- Action item
Pictures in the entries below are excluded; copy only the lines from the one containing "With T30I/V52L, the" to the one containing "The L32I/N59D variant", both included.
::: Dataset extract
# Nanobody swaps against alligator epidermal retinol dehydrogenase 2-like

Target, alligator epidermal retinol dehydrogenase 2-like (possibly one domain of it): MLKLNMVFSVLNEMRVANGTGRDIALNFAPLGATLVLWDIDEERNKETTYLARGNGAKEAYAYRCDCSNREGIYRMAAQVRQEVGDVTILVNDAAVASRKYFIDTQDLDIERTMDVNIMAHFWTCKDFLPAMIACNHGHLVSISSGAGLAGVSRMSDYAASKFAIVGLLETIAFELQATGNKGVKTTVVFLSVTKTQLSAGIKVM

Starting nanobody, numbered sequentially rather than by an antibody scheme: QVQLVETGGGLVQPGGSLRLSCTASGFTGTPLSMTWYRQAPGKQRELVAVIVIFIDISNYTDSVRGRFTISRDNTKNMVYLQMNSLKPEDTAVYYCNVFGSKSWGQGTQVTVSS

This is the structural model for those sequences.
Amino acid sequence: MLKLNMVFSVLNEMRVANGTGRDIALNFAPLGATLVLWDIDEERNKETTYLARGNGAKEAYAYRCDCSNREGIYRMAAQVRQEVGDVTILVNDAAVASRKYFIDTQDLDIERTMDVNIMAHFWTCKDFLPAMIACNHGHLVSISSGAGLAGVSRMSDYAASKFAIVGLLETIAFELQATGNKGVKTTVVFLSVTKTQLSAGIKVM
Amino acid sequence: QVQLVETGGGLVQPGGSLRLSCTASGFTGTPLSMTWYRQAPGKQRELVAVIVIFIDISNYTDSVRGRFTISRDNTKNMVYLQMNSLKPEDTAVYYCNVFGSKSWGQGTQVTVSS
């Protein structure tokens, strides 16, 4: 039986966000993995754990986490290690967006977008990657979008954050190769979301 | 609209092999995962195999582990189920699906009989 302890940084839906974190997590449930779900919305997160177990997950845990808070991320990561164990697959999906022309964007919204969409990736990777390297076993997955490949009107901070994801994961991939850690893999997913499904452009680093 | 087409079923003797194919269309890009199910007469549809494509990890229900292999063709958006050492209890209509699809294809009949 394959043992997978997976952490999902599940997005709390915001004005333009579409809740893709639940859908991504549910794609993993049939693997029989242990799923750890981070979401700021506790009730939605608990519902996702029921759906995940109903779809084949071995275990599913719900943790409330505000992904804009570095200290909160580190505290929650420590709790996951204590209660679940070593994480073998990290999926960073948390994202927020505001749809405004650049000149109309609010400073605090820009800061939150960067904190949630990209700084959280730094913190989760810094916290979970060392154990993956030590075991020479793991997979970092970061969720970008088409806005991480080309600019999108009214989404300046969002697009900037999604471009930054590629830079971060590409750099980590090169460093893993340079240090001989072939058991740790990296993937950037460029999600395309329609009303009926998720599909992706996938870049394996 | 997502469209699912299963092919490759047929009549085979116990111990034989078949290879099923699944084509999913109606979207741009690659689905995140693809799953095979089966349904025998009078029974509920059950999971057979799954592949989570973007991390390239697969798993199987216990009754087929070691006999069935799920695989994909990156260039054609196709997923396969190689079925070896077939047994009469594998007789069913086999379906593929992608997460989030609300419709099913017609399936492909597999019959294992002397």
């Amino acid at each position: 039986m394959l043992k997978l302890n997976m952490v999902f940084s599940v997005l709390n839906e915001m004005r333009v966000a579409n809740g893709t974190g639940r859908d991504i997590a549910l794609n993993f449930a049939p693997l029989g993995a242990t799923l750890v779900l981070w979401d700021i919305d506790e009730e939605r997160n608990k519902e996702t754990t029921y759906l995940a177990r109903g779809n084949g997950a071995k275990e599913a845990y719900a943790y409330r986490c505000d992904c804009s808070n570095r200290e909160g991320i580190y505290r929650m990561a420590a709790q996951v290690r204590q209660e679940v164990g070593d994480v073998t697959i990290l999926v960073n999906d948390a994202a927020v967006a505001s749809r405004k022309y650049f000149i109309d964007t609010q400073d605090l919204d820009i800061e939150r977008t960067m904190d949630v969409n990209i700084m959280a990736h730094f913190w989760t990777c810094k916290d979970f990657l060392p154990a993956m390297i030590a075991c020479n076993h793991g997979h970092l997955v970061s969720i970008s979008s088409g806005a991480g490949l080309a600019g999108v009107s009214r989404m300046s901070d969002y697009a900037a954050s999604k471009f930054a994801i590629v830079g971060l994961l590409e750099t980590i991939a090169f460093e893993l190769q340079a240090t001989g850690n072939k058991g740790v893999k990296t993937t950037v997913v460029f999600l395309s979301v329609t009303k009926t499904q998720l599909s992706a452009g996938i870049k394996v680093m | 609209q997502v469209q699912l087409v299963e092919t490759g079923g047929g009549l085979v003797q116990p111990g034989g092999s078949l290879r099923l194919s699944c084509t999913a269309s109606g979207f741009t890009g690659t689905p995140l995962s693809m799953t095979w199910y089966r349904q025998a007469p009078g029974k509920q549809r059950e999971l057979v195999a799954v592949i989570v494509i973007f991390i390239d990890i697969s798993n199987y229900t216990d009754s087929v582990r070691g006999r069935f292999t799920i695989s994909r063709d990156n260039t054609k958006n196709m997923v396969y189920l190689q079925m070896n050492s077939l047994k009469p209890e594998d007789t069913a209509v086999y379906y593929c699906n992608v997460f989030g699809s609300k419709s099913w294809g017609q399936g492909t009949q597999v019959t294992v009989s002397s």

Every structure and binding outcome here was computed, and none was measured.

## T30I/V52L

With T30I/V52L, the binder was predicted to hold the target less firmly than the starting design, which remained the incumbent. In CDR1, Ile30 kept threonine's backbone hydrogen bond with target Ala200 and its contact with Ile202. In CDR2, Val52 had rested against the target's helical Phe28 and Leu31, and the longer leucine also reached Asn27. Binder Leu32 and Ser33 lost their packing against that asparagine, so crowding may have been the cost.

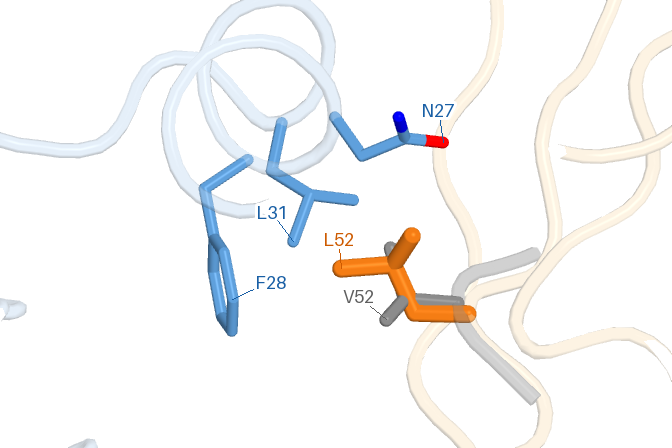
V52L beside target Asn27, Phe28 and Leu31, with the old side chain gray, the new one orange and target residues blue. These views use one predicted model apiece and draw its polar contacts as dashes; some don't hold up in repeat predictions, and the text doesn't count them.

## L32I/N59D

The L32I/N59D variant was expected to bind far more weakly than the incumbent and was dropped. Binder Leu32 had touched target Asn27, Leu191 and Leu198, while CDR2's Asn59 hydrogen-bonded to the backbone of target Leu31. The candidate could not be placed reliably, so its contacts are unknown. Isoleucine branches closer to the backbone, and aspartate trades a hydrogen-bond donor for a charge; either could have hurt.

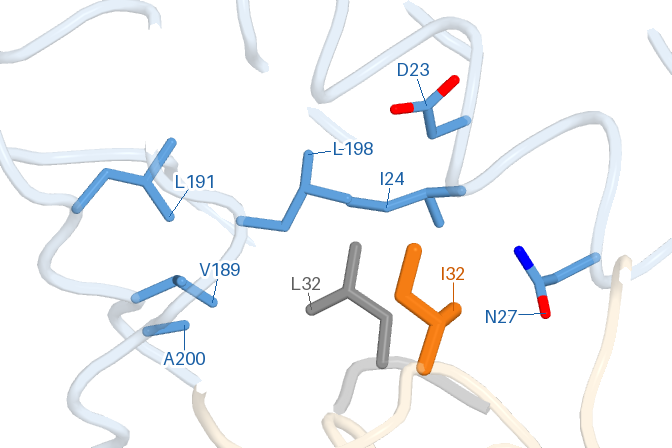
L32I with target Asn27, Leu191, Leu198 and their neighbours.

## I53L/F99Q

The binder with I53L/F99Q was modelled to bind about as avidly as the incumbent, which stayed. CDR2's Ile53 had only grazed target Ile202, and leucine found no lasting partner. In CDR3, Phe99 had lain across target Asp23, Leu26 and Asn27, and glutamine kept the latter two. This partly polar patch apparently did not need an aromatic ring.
::::::
- Result of this task
With T30I/V52L, the binder was predicted to hold the target less firmly than the starting design, which remained the incumbent. In CDR1, Ile30 kept threonine's backbone hydrogen bond with target Ala200 and its contact with Ile202. In CDR2, Val52 had rested against the target's helical Phe28 and Leu31, and the longer leucine also reached Asn27. Binder Leu32 and Ser33 lost their packing against that asparagine, so crowding may have been the cost.

V52L beside target Asn27, Phe28 and Leu31, with the old side chain gray, the new one orange and target residues blue. These views use one predicted model apiece and draw its polar contacts as dashes; some don't hold up in repeat predictions, and the text doesn't count them.

## L32I/N59D

The L32I/N59D variant was expected to bind far more weakly than the incumbent and was dropped. Binder Leu32 had touched target Asn27, Leu191 and Leu198, while CDR2's Asn59 hydrogen-bonded to the backbone of target Leu31. The candidate could not be placed reliably, so its contacts are unknown. Isoleucine branches closer to the backbone, and aspartate trades a hydrogen-bond donor for a charge; either could have hurt.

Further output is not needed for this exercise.